(Items from a data source)
───
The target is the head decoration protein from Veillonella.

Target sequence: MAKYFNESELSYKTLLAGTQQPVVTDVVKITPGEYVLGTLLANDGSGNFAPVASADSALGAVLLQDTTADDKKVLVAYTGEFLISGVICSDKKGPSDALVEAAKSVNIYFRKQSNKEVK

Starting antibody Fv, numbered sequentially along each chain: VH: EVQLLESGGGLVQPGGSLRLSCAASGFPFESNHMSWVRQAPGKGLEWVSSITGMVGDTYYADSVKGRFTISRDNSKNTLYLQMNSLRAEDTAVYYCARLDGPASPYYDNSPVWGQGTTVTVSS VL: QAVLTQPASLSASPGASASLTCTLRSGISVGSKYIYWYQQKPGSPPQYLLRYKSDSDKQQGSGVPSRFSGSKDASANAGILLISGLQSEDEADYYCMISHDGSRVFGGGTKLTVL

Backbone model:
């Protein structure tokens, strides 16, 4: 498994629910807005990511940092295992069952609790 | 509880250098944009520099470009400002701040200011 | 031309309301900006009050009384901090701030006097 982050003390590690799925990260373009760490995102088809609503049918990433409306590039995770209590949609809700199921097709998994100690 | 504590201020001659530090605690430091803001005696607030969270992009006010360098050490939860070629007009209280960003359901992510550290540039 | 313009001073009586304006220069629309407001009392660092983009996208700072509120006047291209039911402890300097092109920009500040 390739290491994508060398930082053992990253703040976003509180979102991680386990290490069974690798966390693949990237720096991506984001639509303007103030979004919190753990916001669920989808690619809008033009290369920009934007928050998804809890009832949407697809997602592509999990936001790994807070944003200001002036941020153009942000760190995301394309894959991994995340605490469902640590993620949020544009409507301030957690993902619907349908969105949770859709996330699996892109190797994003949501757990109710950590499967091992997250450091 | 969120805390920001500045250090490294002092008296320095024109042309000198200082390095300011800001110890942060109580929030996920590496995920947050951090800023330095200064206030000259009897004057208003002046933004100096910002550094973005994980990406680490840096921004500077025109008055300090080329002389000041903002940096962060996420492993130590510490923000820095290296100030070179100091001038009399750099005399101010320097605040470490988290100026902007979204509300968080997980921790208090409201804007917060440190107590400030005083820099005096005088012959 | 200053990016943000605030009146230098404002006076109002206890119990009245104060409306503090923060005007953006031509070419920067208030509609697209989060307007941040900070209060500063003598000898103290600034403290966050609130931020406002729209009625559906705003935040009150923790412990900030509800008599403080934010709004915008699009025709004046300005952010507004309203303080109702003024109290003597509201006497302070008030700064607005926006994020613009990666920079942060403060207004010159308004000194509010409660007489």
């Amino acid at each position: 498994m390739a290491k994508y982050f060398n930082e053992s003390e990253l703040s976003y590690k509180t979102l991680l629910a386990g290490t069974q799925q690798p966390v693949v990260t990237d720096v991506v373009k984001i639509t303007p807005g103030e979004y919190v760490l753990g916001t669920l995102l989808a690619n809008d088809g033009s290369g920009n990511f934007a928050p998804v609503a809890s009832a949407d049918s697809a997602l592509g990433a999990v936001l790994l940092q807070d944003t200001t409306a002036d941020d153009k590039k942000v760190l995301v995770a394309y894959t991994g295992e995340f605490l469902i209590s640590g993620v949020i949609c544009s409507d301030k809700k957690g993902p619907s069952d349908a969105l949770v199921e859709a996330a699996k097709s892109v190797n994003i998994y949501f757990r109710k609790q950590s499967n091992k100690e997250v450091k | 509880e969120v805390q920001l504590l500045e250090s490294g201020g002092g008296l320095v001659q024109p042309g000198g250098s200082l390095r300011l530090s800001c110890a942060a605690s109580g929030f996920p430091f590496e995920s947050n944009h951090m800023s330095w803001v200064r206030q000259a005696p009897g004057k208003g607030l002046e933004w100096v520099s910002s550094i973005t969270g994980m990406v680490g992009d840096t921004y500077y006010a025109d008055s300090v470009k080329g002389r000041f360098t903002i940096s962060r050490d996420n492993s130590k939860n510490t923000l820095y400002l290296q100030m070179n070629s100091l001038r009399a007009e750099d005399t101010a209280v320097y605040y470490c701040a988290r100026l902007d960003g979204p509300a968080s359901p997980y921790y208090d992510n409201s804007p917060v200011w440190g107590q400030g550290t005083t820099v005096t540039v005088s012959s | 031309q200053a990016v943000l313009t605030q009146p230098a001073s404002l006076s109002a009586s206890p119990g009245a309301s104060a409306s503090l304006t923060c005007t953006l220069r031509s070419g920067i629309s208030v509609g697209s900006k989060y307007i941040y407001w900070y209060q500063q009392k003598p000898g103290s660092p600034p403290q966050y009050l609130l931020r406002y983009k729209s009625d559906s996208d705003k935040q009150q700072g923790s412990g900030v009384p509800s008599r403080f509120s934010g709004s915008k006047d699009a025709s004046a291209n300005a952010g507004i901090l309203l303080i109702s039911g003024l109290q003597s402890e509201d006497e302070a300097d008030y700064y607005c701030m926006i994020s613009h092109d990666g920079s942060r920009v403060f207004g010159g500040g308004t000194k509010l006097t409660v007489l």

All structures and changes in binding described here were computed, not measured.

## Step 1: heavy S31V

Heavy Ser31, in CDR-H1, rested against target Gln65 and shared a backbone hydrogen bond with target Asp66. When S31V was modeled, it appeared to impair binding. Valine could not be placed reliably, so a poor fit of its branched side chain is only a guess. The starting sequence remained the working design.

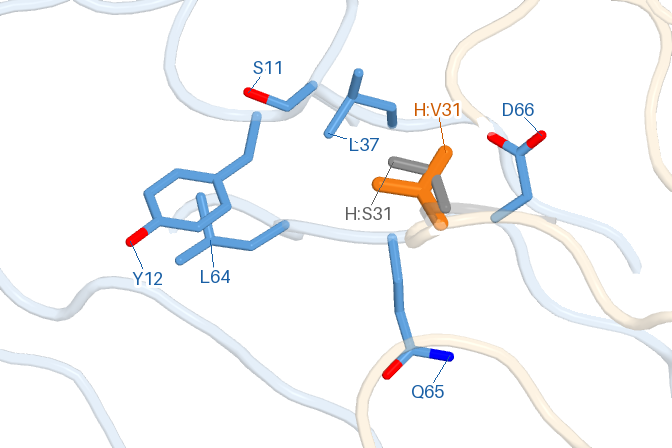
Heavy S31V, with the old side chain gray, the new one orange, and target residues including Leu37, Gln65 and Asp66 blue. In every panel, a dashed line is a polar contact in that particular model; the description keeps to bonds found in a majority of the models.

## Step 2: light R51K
───
- Work instructions: Every line that holds the word "with" should be copied from the records above.

- Result for this task:
Heavy Ser31, in CDR-H1, rested against target Gln65 and shared a backbone hydrogen bond with target Asp66. When S31V was modeled, it appeared to impair binding. Valine could not be placed reliably, so a poor fit of its branched side chain is only a guess. The starting sequence remained the working design.
Heavy S31V, with the old side chain gray, the new one orange, and target residues including Leu37, Gln65 and Asp66 blue. In every panel, a dashed line is a polar contact in that particular model; the description keeps to bonds found in a majority of the models.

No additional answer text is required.